Aujourd’hui, la route de la soie numérique inclut non seulement les infrastructures de télécommunication de base, mais aussi, et surtout, des projets numériques virtuels. Par exemple, en Malaisie, ce sont les projets de fintech qui dominent, tandis qu’à Singapour, ce sont les centres de données.
Le privé à l’avant-scène
La troisième dynamique concerne enfin la relation d’interdépendance entre le gouvernement chinois et les entreprises privées chinoises dans le secteur numérique.
D’un côté, le gouvernement chinois recourt de plus en plus aux entreprises privées pour réaliser ses stratégies d’État. Dans le cas de la route de soie numérique, l’objectif est de réduire les dépenses (de nombreux projets de BRI réalisés par les entreprises publiques ne sont pas financièrement rentables), et de pallier leur manque d’expertise dans le secteur numérique.

Avant le premier mandat de Xi Jinping en 2012, les acteurs privés n’étaient jamais mentionnés dans les plans quinquennaux de la Chine. Le 14ᵉ Plan quinquennal (2021-2025), qui marque le début de la réalisation du deuxième objectif centenaire du gouvernement chinois, à savoir la construction de l’État moderne socialiste, a néanmoins changé les choses. Les investisseurs privés sont désormais non seulement encouragés à prendre part aux domaines jadis monopolisés par les entreprises d’État, tels que la télécommunication, mais également incités à jouer un rôle actif dans les stratégies d’État, comme la BRI.

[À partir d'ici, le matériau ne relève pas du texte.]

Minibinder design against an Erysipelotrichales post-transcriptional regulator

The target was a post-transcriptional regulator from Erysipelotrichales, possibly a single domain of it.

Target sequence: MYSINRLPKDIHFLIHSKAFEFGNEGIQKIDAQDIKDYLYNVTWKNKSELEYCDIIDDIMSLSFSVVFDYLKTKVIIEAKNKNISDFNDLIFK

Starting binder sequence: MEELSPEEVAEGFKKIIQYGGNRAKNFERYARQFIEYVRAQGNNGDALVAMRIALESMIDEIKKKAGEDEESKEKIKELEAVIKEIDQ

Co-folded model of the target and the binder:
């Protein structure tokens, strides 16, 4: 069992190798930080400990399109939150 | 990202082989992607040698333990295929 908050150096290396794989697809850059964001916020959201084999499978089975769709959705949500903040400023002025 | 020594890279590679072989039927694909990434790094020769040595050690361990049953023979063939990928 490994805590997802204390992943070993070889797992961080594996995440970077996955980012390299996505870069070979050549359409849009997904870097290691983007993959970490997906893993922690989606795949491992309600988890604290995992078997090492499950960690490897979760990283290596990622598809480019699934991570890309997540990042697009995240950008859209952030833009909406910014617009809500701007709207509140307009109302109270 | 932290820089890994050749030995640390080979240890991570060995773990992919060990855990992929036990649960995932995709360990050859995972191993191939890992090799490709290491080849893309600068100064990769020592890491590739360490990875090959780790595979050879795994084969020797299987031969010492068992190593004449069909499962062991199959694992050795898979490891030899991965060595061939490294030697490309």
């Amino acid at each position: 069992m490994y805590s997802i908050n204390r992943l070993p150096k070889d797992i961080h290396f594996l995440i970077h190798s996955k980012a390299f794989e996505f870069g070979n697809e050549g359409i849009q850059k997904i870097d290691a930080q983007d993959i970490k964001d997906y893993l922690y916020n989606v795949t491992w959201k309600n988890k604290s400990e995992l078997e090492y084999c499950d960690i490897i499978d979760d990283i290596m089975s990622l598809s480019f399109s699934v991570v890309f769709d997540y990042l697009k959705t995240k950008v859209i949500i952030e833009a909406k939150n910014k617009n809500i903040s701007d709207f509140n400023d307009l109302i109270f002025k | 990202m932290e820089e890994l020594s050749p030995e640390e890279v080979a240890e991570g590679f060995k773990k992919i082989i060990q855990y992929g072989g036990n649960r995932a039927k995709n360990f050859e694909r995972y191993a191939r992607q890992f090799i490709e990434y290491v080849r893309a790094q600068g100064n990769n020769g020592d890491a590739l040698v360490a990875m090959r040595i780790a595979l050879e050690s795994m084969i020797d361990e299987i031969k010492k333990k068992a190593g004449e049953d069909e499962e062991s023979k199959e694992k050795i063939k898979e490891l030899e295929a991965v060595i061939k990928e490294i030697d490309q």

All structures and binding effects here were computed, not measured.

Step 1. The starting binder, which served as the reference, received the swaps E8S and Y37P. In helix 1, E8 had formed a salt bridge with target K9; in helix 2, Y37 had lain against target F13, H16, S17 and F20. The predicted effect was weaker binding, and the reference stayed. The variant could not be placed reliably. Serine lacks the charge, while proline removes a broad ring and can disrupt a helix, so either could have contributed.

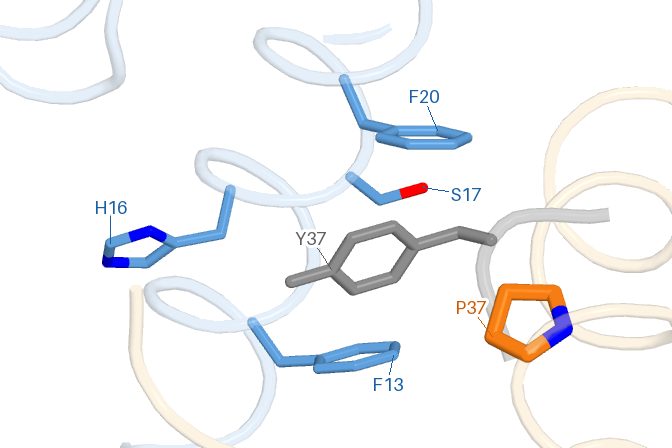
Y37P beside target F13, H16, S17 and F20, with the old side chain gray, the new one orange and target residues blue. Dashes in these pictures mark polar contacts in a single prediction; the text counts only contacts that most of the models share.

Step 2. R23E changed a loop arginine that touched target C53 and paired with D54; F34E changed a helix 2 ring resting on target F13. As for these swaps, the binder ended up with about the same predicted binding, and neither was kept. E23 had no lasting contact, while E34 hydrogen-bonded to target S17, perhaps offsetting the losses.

Du côté des entreprises technologiques chinoises, leurs relations avec le gouvernement chinois sont parfois délicates. Certes, elles jouissent d’une certaine agentivité dans le domaine numérique, là où le gouvernement a besoin d’elles. Ces entreprises contribuent à donner un nouvel élan à l’économie chinoise et à renforcer le poids de la Chine dans l’industrie et la gouvernance numérique mondiale.
Cependant, ces leviers économiques et technologiques semblent fragiles. Rappelons, par exemple, que le président chinois Xi Jinping a récemment imposé aux géants chinois des technologies une période de 32 mois de sanctions à la suite de pratiques soi-disant déloyales.
Une liberté contrôlée
Si l’économie est toujours associée à la politique et que la sphère nationale est reliée à la sphère internationale, le gouvernement chinois semble bien maîtriser les règles du jeu.
À l’ère de la route de la soie numérique, le gouvernement chinois se met en retrait et laisse ses champions nationaux libres dans leur conquête des marchés internationaux, désormais présents sur l’ensemble de la chaîne de production.
Cependant, il veille toujours à ce que la politique capture l’économie, et jamais l’inverse.